Entscheidungsschlacht und Tod. Absaloms neu formierte Streitkräfte wurden von Davids erfahrenen Kämpfern vernichtend geschlagen. Die Schlacht erstreckte sich bis in den Wald von Ephraim. Als Absalom auf seinem königlichen Maultier zu entkommen suchte, geriet er in das untere Geäst eines großen Baumes und blieb allem Anschein nach mit dem Kopf in einer Astgabel hängen, sodass er in der Luft schwebte. Der Mann, der Joab berichtete, er habe Absalom gesehen, sagte, er würde niemals Davids Befehl zuwiderhandeln und Absalom erschlagen, selbst wenn er „tausend Silberstücke [wenn es Schekel waren, ca. 2200 $]“ bekäme. Joab hatte jedoch keine solchen Hemmungen. Er trieb drei Speere in das Herz Absaloms, und danach schlossen sich zehn seiner Männer ihrem Heerführer an und machten sich an Absaloms Tod mitverantwortlich. Danach wurde Absaloms Leiche in eine Höhlung geworfen und mit einem Steinhaufen bedeckt, da man ihn nicht für würdig hielt, begraben zu werden (2Sa 18:6-17; vgl. Jos 7:26; 8:29).
Als Boten zu David nach Mahanajim kamen, erkundigte er sich zuerst nach seinem Sohn. Als er von dem Tod Absaloms hörte, stieg er zum Dachgemach hinauf und rief im Gehen: „Mein Sohn Absalom, mein Sohn, mein Sohn Absalom! O dass ich, ja ich, statt deiner gestorben wäre, Absalom, mein Sohn, mein Sohn!“ (2Sa 18:24-33). Nur die freimütigen, unverblümten Worte und Argumente Joabs rissen David aus seinem großen Kummer über das tragische Ende dieses so gut aussehenden und einfallsreichen jungen Mannes, dessen brennender Ehrgeiz ihn nicht nur veranlasst hatte, gegen Gottes Gesalbten zu kämpfen, sondern ihn auch ins Verderben gestürzt hatte (2Sa 19:1-8; vgl. Spr 24:21, 22).
Gemäß der Überschrift des 3. Psalms soll David diesen Psalm zur Zeit der Auflehnung Absaloms geschrieben haben.

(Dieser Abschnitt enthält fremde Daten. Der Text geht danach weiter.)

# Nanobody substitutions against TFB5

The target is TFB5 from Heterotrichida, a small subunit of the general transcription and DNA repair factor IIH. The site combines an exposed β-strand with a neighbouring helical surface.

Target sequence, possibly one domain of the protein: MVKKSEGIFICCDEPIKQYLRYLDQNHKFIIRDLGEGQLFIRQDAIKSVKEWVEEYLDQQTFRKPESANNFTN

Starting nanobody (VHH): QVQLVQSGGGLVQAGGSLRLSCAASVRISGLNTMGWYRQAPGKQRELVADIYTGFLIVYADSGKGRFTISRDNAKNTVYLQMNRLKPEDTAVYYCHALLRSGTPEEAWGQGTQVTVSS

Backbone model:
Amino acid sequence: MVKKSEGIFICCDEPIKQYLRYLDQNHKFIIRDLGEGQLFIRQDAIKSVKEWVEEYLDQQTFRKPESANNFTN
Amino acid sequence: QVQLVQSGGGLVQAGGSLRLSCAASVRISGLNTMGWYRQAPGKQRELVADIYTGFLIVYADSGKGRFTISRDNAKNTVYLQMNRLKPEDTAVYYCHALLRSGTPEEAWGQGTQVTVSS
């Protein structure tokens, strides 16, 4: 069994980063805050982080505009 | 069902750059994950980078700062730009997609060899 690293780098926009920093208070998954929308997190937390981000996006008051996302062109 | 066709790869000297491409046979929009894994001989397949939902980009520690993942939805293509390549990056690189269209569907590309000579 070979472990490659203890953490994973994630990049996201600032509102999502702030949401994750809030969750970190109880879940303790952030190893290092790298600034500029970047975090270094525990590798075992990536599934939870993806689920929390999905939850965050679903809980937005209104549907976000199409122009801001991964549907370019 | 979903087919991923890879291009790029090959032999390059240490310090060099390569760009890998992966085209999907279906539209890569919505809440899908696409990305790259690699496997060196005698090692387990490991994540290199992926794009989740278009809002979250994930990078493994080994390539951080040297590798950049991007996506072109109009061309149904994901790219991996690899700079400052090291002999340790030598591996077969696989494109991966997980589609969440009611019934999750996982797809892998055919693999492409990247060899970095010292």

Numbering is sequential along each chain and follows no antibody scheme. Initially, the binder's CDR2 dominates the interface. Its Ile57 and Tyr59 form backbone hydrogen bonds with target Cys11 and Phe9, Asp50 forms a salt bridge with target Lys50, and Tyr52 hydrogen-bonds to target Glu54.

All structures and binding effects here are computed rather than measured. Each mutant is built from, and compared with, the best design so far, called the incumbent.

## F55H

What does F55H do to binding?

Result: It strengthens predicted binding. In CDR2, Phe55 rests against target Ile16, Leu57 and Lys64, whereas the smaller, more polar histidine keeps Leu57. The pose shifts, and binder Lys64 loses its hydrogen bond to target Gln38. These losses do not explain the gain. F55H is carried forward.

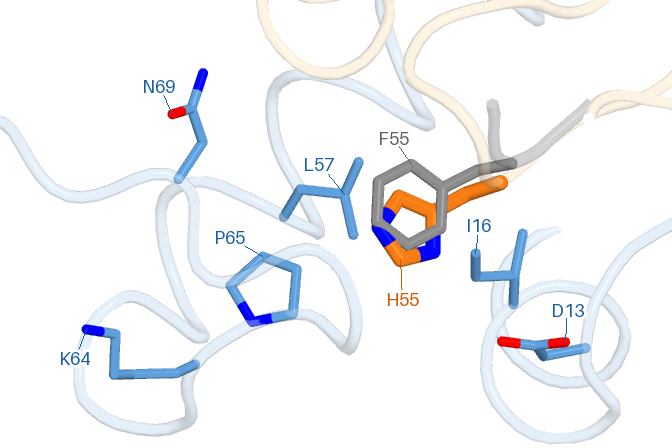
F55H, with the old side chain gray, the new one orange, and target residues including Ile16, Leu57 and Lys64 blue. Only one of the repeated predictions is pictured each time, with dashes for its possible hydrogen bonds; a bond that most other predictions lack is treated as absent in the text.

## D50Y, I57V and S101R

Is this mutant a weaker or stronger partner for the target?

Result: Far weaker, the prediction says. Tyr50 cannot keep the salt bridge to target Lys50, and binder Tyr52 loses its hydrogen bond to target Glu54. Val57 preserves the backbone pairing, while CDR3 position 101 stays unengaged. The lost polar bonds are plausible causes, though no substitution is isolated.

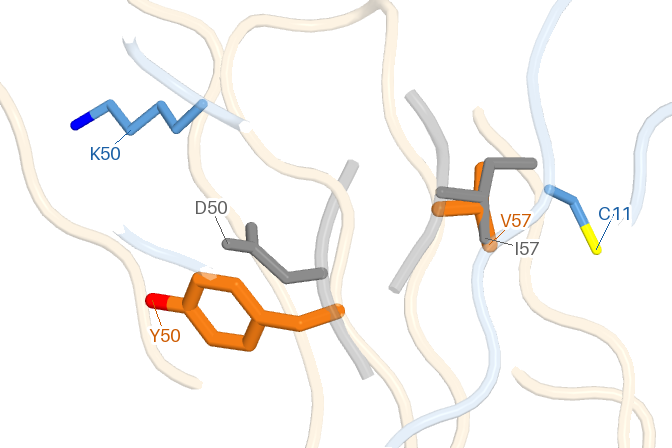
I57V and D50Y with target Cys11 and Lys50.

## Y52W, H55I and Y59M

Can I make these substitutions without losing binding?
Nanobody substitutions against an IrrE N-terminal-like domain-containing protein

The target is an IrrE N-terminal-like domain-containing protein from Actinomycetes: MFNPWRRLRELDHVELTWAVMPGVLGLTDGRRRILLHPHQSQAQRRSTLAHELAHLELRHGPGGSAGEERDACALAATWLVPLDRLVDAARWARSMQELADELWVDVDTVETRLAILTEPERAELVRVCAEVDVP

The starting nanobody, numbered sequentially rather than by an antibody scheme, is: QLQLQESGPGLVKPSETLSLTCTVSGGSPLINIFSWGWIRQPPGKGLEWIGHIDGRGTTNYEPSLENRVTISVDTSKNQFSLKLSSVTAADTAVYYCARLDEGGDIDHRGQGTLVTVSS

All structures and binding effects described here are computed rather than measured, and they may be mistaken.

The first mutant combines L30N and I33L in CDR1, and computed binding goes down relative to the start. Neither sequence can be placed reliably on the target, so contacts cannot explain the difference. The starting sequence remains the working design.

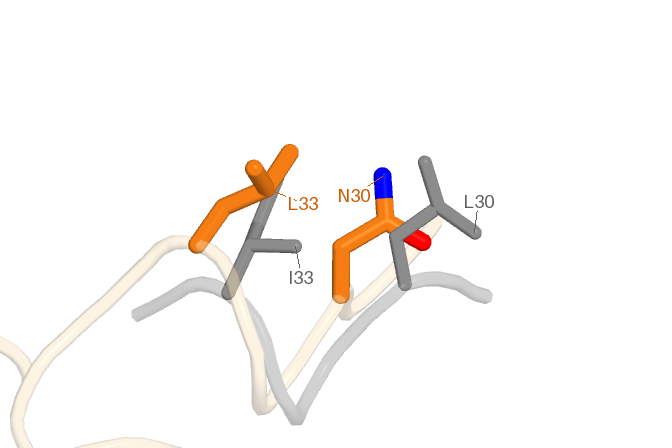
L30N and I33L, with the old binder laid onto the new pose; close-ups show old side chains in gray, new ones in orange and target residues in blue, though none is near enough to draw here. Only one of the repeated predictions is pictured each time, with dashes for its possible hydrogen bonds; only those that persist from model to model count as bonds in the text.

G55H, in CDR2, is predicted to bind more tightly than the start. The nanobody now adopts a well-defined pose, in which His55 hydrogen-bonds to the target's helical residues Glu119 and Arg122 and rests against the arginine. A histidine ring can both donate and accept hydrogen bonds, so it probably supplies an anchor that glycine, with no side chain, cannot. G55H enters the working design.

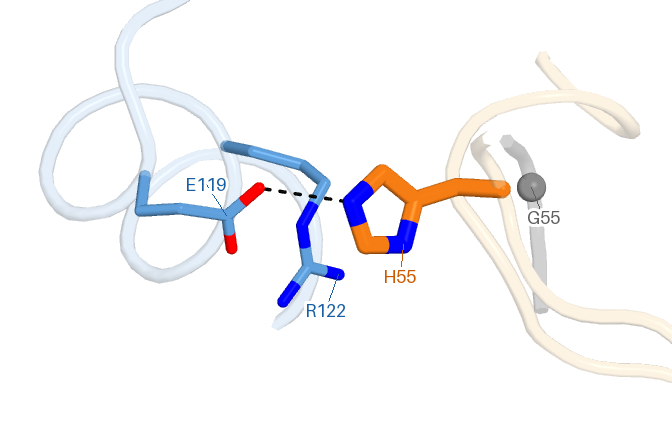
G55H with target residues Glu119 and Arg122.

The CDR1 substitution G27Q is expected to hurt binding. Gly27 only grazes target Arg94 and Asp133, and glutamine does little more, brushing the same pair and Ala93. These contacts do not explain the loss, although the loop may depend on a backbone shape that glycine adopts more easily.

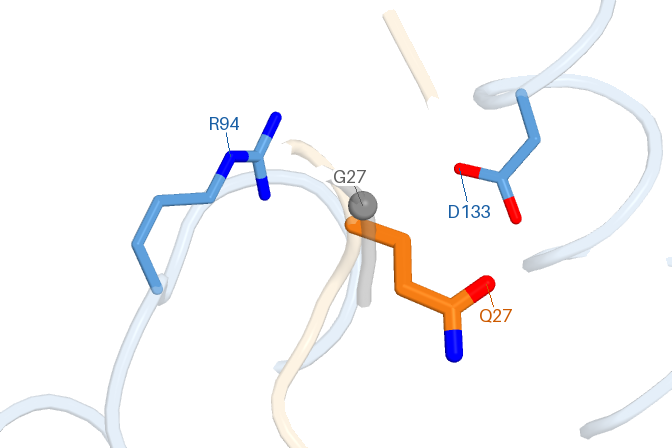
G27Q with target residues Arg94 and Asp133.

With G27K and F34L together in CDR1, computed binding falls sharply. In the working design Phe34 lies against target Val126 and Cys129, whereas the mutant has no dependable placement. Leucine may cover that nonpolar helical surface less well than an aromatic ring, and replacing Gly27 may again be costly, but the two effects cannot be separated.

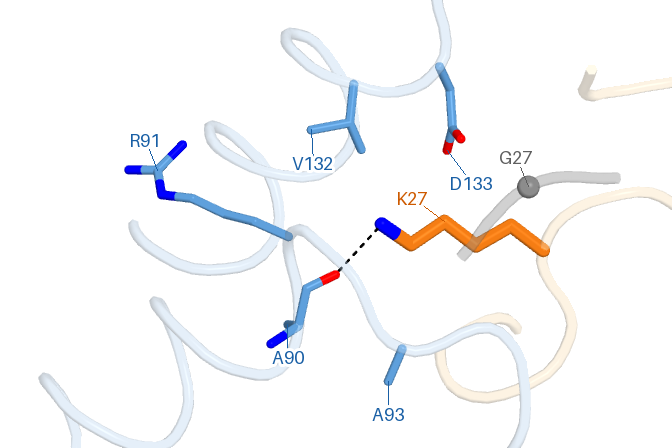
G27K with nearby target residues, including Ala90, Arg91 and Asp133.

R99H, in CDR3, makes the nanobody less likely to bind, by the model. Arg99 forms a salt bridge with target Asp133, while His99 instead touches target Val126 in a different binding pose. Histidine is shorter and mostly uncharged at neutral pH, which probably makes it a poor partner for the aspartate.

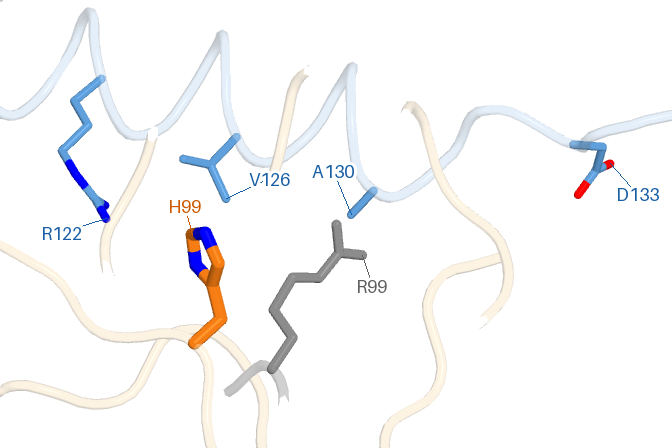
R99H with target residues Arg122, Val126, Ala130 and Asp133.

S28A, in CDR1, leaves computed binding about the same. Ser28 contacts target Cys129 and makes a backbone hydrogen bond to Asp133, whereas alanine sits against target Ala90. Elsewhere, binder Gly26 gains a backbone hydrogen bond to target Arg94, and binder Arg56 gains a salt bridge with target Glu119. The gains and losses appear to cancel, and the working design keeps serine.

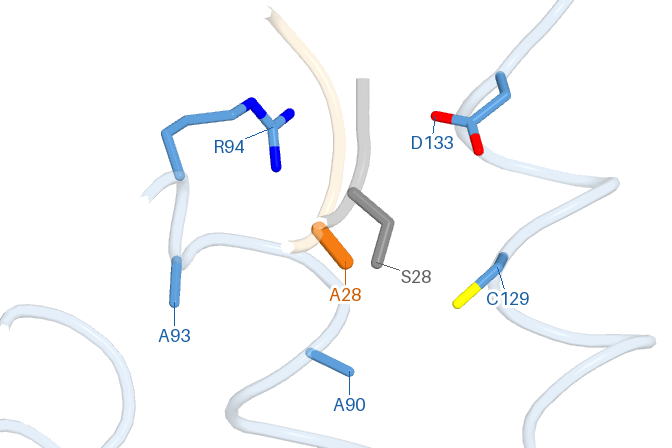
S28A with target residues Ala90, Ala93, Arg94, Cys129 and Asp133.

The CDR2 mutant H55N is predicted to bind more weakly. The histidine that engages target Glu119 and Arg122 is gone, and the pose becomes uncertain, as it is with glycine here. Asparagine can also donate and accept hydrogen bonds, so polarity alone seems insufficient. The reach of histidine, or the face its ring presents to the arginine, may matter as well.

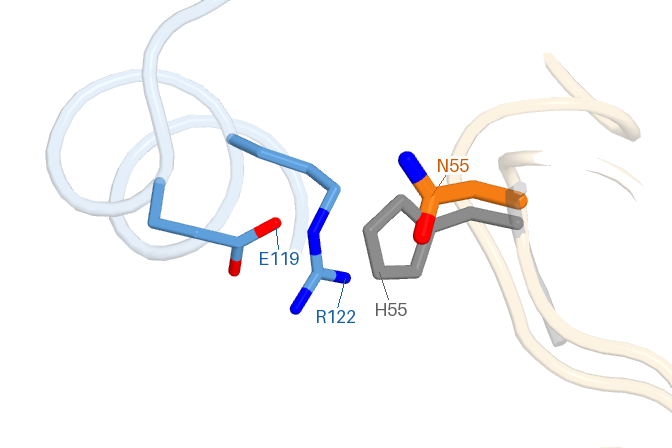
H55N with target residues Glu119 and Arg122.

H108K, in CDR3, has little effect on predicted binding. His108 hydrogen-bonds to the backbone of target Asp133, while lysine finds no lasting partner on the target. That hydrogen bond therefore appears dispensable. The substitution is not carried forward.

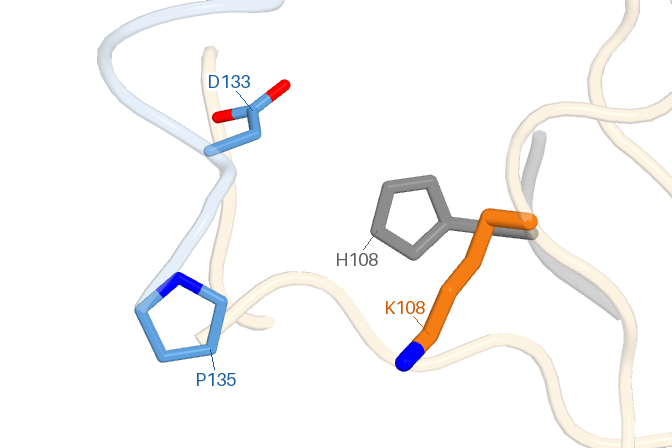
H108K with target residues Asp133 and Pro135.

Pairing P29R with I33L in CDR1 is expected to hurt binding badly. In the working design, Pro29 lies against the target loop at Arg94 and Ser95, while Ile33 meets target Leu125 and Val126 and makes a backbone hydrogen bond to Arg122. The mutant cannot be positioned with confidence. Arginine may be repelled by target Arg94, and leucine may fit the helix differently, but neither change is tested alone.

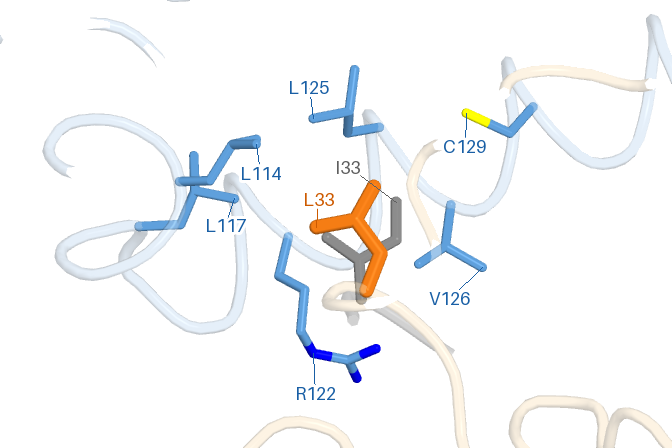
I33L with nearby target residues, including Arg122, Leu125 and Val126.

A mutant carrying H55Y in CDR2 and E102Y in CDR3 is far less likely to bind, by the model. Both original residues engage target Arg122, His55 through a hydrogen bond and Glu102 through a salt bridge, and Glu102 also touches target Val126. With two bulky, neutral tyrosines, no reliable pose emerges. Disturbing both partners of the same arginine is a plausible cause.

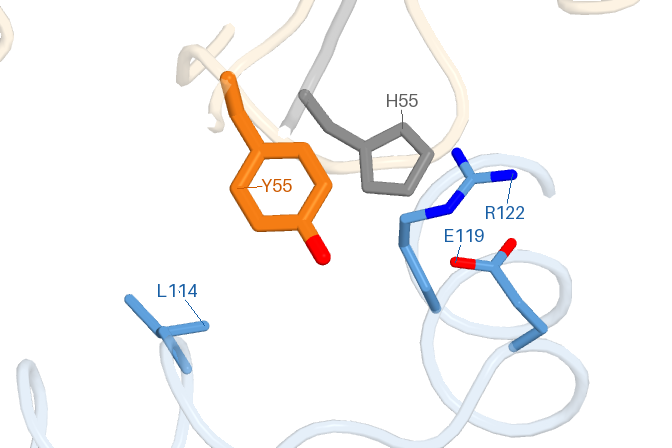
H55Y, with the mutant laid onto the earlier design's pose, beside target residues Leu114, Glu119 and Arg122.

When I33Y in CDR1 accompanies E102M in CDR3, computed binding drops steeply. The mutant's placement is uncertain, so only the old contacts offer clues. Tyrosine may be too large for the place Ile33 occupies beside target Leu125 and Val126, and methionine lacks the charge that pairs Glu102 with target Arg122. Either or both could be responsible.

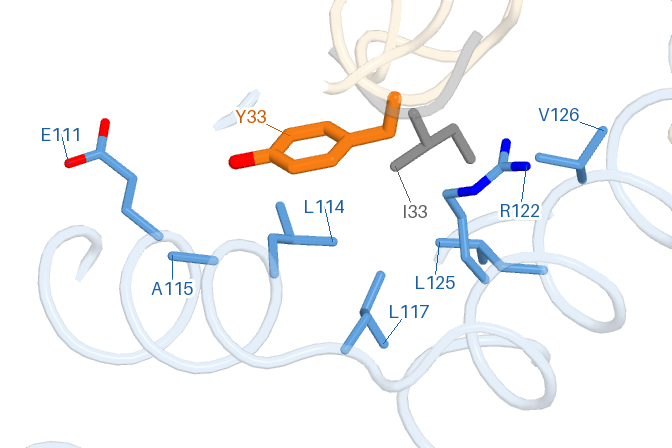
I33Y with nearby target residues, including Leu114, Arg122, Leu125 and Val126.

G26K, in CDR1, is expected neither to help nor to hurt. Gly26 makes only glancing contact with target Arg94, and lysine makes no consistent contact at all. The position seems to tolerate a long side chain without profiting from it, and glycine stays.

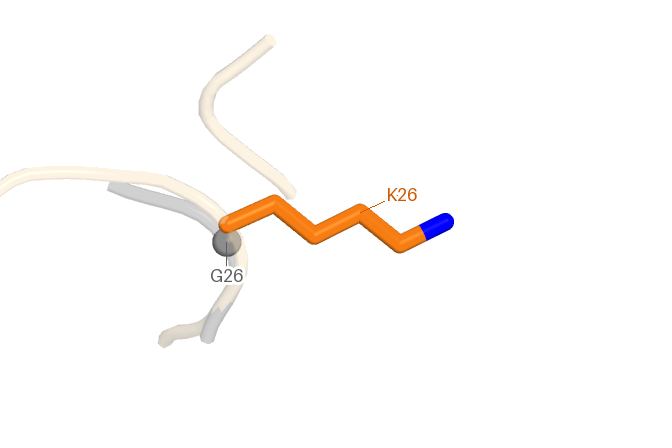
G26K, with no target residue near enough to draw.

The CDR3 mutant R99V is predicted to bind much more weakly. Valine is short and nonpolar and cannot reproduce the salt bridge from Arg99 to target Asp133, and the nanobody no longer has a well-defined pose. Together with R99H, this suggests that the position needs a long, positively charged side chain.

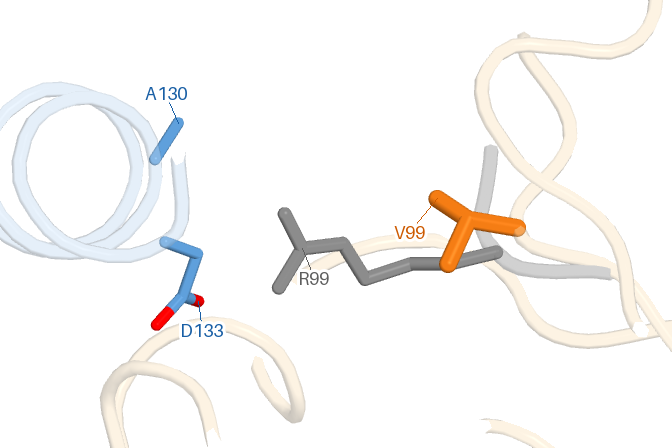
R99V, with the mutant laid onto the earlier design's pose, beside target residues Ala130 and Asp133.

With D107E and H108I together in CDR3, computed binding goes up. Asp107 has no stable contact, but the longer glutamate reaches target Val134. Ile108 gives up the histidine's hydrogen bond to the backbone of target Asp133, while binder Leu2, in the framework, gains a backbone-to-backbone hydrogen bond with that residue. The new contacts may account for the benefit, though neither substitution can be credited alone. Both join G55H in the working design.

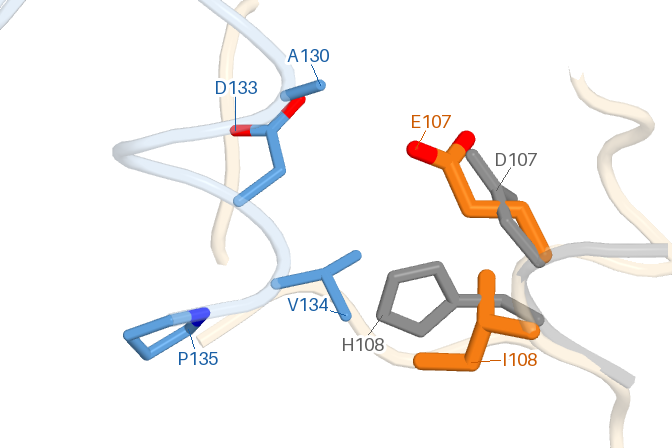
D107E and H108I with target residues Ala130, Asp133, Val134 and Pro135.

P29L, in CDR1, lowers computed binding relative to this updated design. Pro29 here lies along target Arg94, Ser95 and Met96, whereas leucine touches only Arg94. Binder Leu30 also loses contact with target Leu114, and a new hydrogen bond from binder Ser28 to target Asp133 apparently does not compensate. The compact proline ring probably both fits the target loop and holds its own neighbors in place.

Absaloms Denkmal. Eine Säule, die Absalom in der „Tiefebene des Königs“ (auch „Tiefebene Schawe“ genannt) in der Nähe von Jerusalem aufstellte (2Sa 18:18; 1Mo 14:17). Er errichtete dieses Denkmal, weil er keine Söhne hatte, durch die sein Name nach seinem Tod erhalten geblieben wäre. Anscheinend waren seine drei Söhne, die in 2. Samuel 14:27 erwähnt werden, jung gestorben. Absalom wurde nicht bei seinem Denkmal begraben, sondern in eine Höhlung im Wald von Ephraim geworfen (2Sa 18:6, 17).
Eine aus dem Felsen gehauene Säule im Kidrontal wird als „Absaloms Grab“ bezeichnet, doch ihr Baustil verrät, dass sie aus griechisch-römischer Zeit, möglicherweise aus der Zeit des Herodes, stammt. Die Verbindung mit dem Namen Absalom ist somit unbegründet.